Stored items from a collection:
# # #
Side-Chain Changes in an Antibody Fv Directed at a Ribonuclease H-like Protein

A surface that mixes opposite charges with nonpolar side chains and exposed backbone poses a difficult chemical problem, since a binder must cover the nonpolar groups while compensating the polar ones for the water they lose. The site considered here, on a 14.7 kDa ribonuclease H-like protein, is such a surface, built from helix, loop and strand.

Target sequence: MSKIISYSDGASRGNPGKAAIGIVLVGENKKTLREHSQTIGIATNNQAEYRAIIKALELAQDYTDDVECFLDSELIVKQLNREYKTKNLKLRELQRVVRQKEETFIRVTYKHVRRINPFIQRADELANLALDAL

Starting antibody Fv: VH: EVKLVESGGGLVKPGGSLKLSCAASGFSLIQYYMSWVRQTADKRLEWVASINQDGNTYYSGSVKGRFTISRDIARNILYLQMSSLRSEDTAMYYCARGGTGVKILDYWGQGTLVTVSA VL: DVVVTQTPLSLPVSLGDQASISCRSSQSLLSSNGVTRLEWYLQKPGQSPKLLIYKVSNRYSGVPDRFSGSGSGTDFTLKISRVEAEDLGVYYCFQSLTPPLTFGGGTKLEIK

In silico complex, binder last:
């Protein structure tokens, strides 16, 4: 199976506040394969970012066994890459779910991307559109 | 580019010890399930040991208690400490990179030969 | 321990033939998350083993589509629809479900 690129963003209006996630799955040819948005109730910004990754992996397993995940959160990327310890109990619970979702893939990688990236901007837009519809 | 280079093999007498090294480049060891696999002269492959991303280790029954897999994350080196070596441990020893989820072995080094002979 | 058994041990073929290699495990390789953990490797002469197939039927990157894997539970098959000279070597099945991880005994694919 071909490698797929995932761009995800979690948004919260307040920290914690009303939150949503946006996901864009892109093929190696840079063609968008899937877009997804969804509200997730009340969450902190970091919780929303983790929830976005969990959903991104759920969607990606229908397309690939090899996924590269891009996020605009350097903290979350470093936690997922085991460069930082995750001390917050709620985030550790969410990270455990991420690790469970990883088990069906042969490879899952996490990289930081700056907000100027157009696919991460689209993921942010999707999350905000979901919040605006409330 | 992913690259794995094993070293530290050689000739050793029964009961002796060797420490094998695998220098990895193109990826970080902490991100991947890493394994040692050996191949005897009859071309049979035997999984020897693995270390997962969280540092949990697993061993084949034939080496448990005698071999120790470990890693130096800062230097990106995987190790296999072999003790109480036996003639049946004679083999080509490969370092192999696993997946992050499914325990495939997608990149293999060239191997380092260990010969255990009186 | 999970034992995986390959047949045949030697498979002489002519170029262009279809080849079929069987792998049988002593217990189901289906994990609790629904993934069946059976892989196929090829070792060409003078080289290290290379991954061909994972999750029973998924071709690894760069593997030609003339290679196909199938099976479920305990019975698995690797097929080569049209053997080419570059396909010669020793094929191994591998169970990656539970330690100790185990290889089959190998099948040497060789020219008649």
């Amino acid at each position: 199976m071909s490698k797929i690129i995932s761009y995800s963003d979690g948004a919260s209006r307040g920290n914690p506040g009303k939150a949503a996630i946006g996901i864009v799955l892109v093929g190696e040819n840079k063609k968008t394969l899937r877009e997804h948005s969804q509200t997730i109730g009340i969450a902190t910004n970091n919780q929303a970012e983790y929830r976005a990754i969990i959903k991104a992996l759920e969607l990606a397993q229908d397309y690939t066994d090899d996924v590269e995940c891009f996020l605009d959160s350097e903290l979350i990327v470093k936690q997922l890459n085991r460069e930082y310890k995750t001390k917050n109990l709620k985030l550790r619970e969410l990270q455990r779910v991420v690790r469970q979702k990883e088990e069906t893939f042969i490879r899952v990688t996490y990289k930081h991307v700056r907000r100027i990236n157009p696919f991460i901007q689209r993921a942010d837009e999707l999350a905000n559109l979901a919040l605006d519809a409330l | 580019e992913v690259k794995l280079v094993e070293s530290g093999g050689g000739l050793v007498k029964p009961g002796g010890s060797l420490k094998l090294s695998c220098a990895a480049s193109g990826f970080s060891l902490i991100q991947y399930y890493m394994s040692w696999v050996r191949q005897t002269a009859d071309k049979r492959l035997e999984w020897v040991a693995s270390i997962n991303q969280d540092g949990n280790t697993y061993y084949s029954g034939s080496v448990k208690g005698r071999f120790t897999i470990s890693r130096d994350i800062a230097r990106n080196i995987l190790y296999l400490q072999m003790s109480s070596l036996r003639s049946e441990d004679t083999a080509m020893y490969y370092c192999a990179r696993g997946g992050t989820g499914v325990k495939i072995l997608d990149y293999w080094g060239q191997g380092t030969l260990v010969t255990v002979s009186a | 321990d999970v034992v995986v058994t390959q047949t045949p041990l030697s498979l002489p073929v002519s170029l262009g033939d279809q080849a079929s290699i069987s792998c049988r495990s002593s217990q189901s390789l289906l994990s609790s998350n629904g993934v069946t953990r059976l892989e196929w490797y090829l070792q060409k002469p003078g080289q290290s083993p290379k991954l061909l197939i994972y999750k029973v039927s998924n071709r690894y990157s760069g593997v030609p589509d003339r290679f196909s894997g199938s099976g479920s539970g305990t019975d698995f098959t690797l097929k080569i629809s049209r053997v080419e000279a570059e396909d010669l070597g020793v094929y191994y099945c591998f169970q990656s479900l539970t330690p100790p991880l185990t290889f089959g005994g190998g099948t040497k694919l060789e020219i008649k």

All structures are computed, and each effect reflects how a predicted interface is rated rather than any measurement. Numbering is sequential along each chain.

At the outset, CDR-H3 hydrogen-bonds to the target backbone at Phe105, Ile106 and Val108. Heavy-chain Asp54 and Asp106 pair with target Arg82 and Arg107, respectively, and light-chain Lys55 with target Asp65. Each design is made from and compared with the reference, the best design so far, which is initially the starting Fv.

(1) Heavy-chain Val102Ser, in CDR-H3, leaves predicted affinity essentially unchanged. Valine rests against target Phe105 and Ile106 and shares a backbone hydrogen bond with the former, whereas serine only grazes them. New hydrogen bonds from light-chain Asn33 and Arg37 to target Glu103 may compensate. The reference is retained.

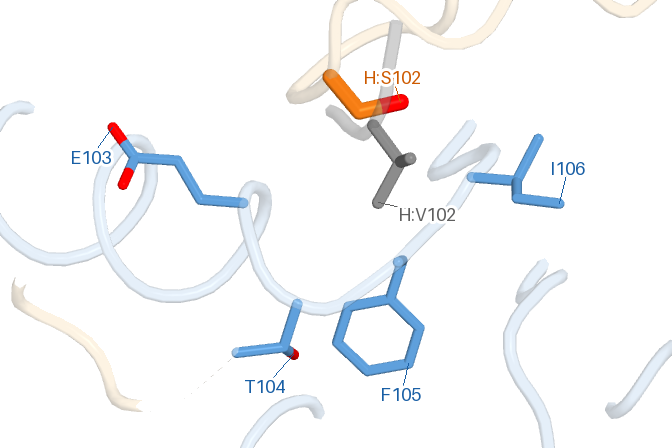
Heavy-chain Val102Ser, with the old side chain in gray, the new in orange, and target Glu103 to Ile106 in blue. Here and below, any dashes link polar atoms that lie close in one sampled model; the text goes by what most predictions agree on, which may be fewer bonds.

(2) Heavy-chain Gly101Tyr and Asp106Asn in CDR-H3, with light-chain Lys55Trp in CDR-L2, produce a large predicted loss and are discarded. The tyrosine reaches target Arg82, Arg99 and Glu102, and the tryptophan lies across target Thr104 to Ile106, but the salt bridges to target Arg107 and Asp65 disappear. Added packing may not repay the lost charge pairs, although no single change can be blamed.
# # #
Copy out each line of the data in which the word "light" appears.

At the outset, CDR-H3 hydrogen-bonds to the target backbone at Phe105, Ile106 and Val108. Heavy-chain Asp54 and Asp106 pair with target Arg82 and Arg107, respectively, and light-chain Lys55 with target Asp65. Each design is made from and compared with the reference, the best design so far, which is initially the starting Fv.
(1) Heavy-chain Val102Ser, in CDR-H3, leaves predicted affinity essentially unchanged. Valine rests against target Phe105 and Ile106 and shares a backbone hydrogen bond with the former, whereas serine only grazes them. New hydrogen bonds from light-chain Asn33 and Arg37 to target Glu103 may compensate. The reference is retained.
(2) Heavy-chain Gly101Tyr and Asp106Asn in CDR-H3, with light-chain Lys55Trp in CDR-L2, produce a large predicted loss and are discarded. The tyrosine reaches target Arg82, Arg99 and Glu102, and the tryptophan lies across target Thr104 to Ile106, but the salt bridges to target Arg107 and Asp65 disappear. Added packing may not repay the lost charge pairs, although no single change can be blamed.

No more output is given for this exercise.